Items listed in a dataset
+++++

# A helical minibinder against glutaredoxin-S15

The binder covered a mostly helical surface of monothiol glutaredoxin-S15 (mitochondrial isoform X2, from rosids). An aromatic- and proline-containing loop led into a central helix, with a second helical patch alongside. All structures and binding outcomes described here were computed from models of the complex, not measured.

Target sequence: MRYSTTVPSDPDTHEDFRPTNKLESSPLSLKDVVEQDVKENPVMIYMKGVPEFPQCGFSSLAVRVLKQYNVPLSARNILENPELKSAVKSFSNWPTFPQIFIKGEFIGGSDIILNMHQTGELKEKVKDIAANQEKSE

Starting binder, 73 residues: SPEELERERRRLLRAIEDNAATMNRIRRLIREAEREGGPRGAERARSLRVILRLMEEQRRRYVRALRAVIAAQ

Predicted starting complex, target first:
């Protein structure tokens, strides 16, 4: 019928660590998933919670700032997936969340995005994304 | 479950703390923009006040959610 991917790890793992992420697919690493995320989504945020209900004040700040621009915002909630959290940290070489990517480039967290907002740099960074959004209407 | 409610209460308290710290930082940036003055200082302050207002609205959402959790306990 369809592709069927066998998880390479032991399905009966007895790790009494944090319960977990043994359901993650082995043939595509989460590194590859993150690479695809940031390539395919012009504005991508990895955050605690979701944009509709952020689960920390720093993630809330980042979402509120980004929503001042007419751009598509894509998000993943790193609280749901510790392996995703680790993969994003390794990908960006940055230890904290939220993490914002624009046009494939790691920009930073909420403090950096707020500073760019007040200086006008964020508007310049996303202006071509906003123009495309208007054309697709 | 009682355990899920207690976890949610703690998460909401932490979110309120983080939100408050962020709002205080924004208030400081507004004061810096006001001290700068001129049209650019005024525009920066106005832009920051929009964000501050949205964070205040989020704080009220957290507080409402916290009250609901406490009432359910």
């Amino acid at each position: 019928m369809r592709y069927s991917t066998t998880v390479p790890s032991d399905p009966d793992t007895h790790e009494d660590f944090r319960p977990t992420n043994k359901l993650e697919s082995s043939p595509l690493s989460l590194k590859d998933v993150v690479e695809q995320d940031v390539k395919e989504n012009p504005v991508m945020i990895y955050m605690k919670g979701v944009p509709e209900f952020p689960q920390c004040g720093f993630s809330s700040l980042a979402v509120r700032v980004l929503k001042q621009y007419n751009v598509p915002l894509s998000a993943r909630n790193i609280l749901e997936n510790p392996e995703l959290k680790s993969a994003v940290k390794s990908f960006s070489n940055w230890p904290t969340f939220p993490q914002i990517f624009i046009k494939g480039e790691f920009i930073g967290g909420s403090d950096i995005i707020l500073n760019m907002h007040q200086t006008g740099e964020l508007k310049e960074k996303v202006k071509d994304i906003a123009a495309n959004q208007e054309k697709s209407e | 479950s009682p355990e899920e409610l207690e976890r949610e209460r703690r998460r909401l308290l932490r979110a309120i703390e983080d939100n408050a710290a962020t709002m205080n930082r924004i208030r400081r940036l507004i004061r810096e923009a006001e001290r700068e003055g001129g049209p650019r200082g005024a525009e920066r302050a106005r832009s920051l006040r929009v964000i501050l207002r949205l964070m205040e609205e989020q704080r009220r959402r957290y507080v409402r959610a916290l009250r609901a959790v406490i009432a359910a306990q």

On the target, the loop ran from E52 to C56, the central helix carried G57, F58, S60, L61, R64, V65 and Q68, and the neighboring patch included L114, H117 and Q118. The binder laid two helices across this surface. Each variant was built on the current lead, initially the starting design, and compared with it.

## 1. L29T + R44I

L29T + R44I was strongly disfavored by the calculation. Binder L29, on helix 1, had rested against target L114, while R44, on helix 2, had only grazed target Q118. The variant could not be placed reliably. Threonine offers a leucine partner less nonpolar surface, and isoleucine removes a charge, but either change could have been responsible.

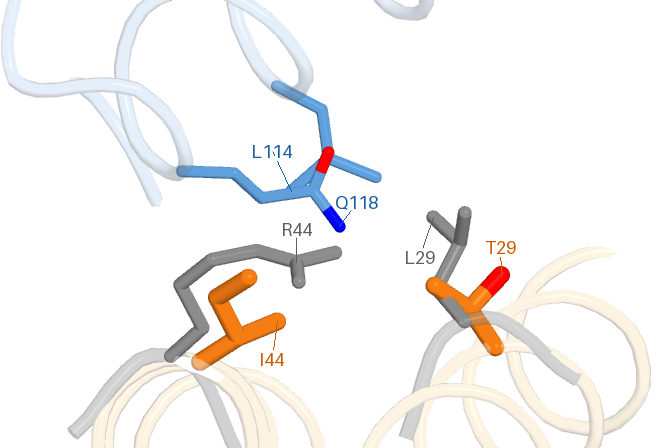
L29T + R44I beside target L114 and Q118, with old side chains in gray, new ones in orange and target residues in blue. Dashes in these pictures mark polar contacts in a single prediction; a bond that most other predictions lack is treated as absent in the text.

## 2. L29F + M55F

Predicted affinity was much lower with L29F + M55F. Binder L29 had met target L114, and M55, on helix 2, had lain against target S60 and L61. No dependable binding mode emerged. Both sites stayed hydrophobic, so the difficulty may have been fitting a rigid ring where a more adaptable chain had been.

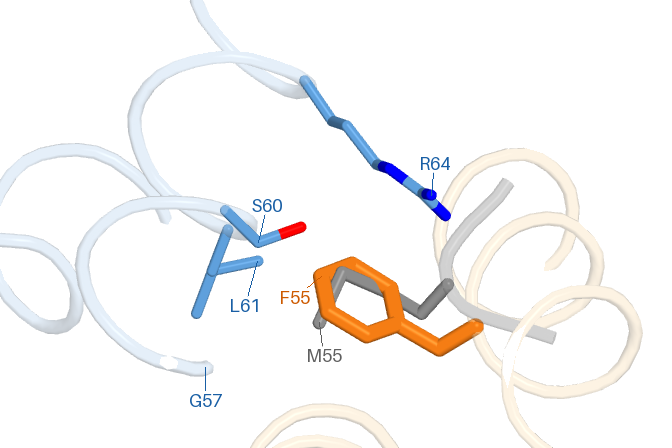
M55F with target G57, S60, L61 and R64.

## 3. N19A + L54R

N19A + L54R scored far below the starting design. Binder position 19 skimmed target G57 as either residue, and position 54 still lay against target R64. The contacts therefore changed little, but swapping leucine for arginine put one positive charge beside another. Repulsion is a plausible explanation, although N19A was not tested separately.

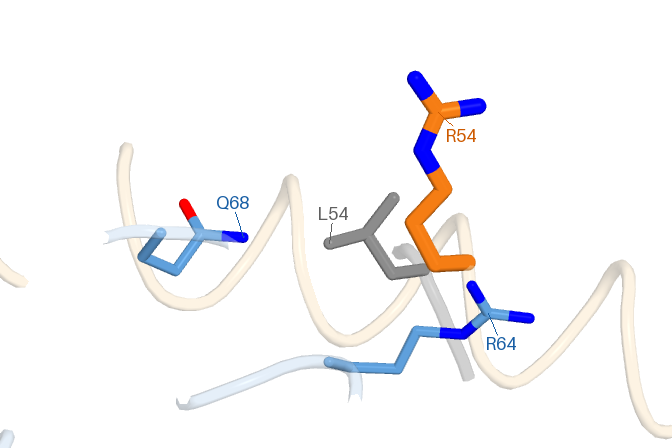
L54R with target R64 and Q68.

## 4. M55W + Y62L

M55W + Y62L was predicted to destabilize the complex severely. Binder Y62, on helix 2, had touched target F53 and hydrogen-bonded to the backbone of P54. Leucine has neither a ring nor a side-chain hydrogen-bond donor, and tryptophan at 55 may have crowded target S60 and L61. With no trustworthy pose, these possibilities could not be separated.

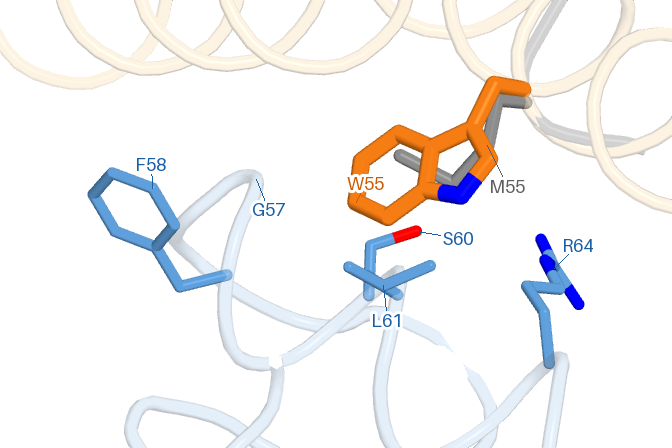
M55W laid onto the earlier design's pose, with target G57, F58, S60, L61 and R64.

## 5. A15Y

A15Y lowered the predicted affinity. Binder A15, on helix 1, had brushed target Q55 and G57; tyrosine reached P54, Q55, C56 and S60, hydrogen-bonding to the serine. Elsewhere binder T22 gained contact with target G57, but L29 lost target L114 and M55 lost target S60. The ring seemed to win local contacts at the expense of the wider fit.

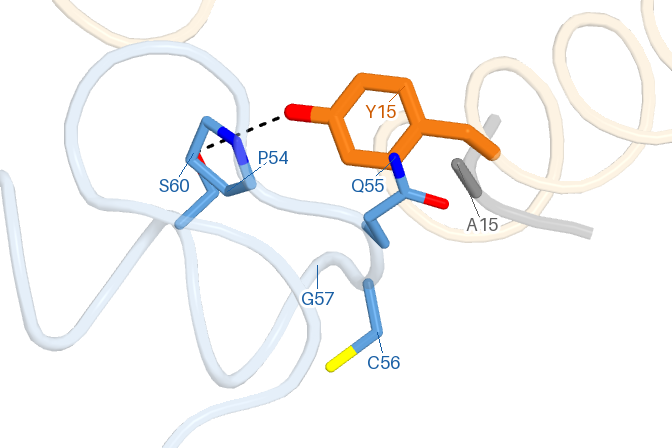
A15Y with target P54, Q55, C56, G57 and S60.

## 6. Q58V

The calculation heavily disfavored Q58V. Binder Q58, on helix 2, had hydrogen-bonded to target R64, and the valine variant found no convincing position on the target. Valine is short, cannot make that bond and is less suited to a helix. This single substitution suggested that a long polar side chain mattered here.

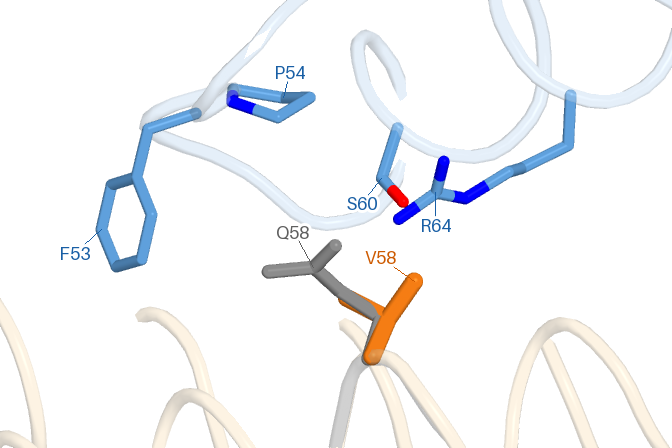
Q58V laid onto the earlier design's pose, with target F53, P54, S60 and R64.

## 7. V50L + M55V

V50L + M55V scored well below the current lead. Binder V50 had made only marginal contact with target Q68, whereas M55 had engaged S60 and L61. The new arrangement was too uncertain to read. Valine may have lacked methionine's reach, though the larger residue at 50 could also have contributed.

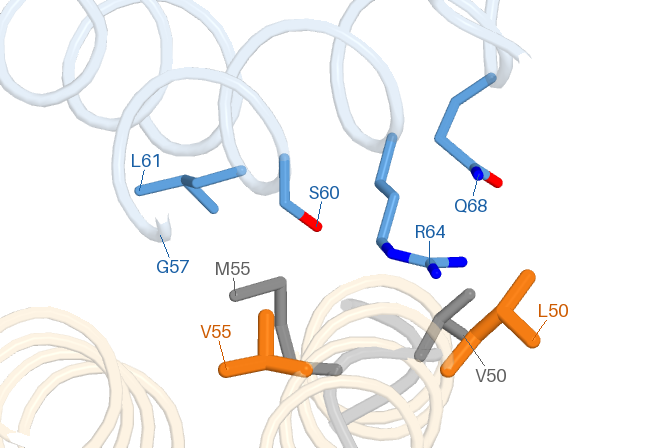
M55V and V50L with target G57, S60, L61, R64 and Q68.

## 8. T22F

+++++

EXERCISE OBJECTIVE:
When you retype the data above, match every line exactly and leave the pictures behind.

EXERCISE OUTPUT:
# A helical minibinder against glutaredoxin-S15

The binder covered a mostly helical surface of monothiol glutaredoxin-S15 (mitochondrial isoform X2, from rosids). An aromatic- and proline-containing loop led into a central helix, with a second helical patch alongside. All structures and binding outcomes described here were computed from models of the complex, not measured.

Target sequence: MRYSTTVPSDPDTHEDFRPTNKLESSPLSLKDVVEQDVKENPVMIYMKGVPEFPQCGFSSLAVRVLKQYNVPLSARNILENPELKSAVKSFSNWPTFPQIFIKGEFIGGSDIILNMHQTGELKEKVKDIAANQEKSE

Starting binder, 73 residues: SPEELERERRRLLRAIEDNAATMNRIRRLIREAEREGGPRGAERARSLRVILRLMEEQRRRYVRALRAVIAAQ

Predicted starting complex, target first:
């Protein structure tokens, strides 16, 4: 019928660590998933919670700032997936969340995005994304 | 479950703390923009006040959610 991917790890793992992420697919690493995320989504945020209900004040700040621009915002909630959290940290070489990517480039967290907002740099960074959004209407 | 409610209460308290710290930082940036003055200082302050207002609205959402959790306990 369809592709069927066998998880390479032991399905009966007895790790009494944090319960977990043994359901993650082995043939595509989460590194590859993150690479695809940031390539395919012009504005991508990895955050605690979701944009509709952020689960920390720093993630809330980042979402509120980004929503001042007419751009598509894509998000993943790193609280749901510790392996995703680790993969994003390794990908960006940055230890904290939220993490914002624009046009494939790691920009930073909420403090950096707020500073760019007040200086006008964020508007310049996303202006071509906003123009495309208007054309697709 | 009682355990899920207690976890949610703690998460909401932490979110309120983080939100408050962020709002205080924004208030400081507004004061810096006001001290700068001129049209650019005024525009920066106005832009920051929009964000501050949205964070205040989020704080009220957290507080409402916290009250609901406490009432359910």
């Amino acid at each position: 019928m369809r592709y069927s991917t066998t998880v390479p790890s032991d399905p009966d793992t007895h790790e009494d660590f944090r319960p977990t992420n043994k359901l993650e697919s082995s043939p595509l690493s989460l590194k590859d998933v993150v690479e695809q995320d940031v390539k395919e989504n012009p504005v991508m945020i990895y955050m605690k919670g979701v944009p509709e209900f952020p689960q920390c004040g720093f993630s809330s700040l980042a979402v509120r700032v980004l929503k001042q621009y007419n751009v598509p915002l894509s998000a993943r909630n790193i609280l749901e997936n510790p392996e995703l959290k680790s993969a994003v940290k390794s990908f960006s070489n940055w230890p904290t969340f939220p993490q914002i990517f624009i046009k494939g480039e790691f920009i930073g967290g909420s403090d950096i995005i707020l500073n760019m907002h007040q200086t006008g740099e964020l508007k310049e960074k996303v202006k071509d994304i906003a123009a495309n959004q208007e054309k697709s209407e | 479950s009682p355990e899920e409610l207690e976890r949610e209460r703690r998460r909401l308290l932490r979110a309120i703390e983080d939100n408050a710290a962020t709002m205080n930082r924004i208030r400081r940036l507004i004061r810096e923009a006001e001290r700068e003055g001129g049209p650019r200082g005024a525009e920066r302050a106005r832009s920051l006040r929009v964000i501050l207002r949205l964070m205040e609205e989020q704080r009220r959402r957290y507080v409402r959610a916290l009250r609901a959790v406490i009432a359910a306990q």

On the target, the loop ran from E52 to C56, the central helix carried G57, F58, S60, L61, R64, V65 and Q68, and the neighboring patch included L114, H117 and Q118. The binder laid two helices across this surface. Each variant was built on the current lead, initially the starting design, and compared with it.

## 1. L29T + R44I

L29T + R44I was strongly disfavored by the calculation. Binder L29, on helix 1, had rested against target L114, while R44, on helix 2, had only grazed target Q118. The variant could not be placed reliably. Threonine offers a leucine partner less nonpolar surface, and isoleucine removes a charge, but either change could have been responsible.

L29T + R44I beside target L114 and Q118, with old side chains in gray, new ones in orange and target residues in blue. Dashes in these pictures mark polar contacts in a single prediction; a bond that most other predictions lack is treated as absent in the text.

## 2. L29F + M55F

Predicted affinity was much lower with L29F + M55F. Binder L29 had met target L114, and M55, on helix 2, had lain against target S60 and L61. No dependable binding mode emerged. Both sites stayed hydrophobic, so the difficulty may have been fitting a rigid ring where a more adaptable chain had been.

M55F with target G57, S60, L61 and R64.

## 3. N19A + L54R

N19A + L54R scored far below the starting design. Binder position 19 skimmed target G57 as either residue, and position 54 still lay against target R64. The contacts therefore changed little, but swapping leucine for arginine put one positive charge beside another. Repulsion is a plausible explanation, although N19A was not tested separately.

L54R with target R64 and Q68.

## 4. M55W + Y62L

M55W + Y62L was predicted to destabilize the complex severely. Binder Y62, on helix 2, had touched target F53 and hydrogen-bonded to the backbone of P54. Leucine has neither a ring nor a side-chain hydrogen-bond donor, and tryptophan at 55 may have crowded target S60 and L61. With no trustworthy pose, these possibilities could not be separated.

M55W laid onto the earlier design's pose, with target G57, F58, S60, L61 and R64.

## 5. A15Y

A15Y lowered the predicted affinity. Binder A15, on helix 1, had brushed target Q55 and G57; tyrosine reached P54, Q55, C56 and S60, hydrogen-bonding to the serine. Elsewhere binder T22 gained contact with target G57, but L29 lost target L114 and M55 lost target S60. The ring seemed to win local contacts at the expense of the wider fit.

A15Y with target P54, Q55, C56, G57 and S60.

## 6. Q58V

The calculation heavily disfavored Q58V. Binder Q58, on helix 2, had hydrogen-bonded to target R64, and the valine variant found no convincing position on the target. Valine is short, cannot make that bond and is less suited to a helix. This single substitution suggested that a long polar side chain mattered here.

Q58V laid onto the earlier design's pose, with target F53, P54, S60 and R64.

## 7. V50L + M55V

V50L + M55V scored well below the current lead. Binder V50 had made only marginal contact with target Q68, whereas M55 had engaged S60 and L61. The new arrangement was too uncertain to read. Valine may have lacked methionine's reach, though the larger residue at 50 could also have contributed.

M55V and V50L with target G57, S60, L61, R64 and Q68.

## 8. T22F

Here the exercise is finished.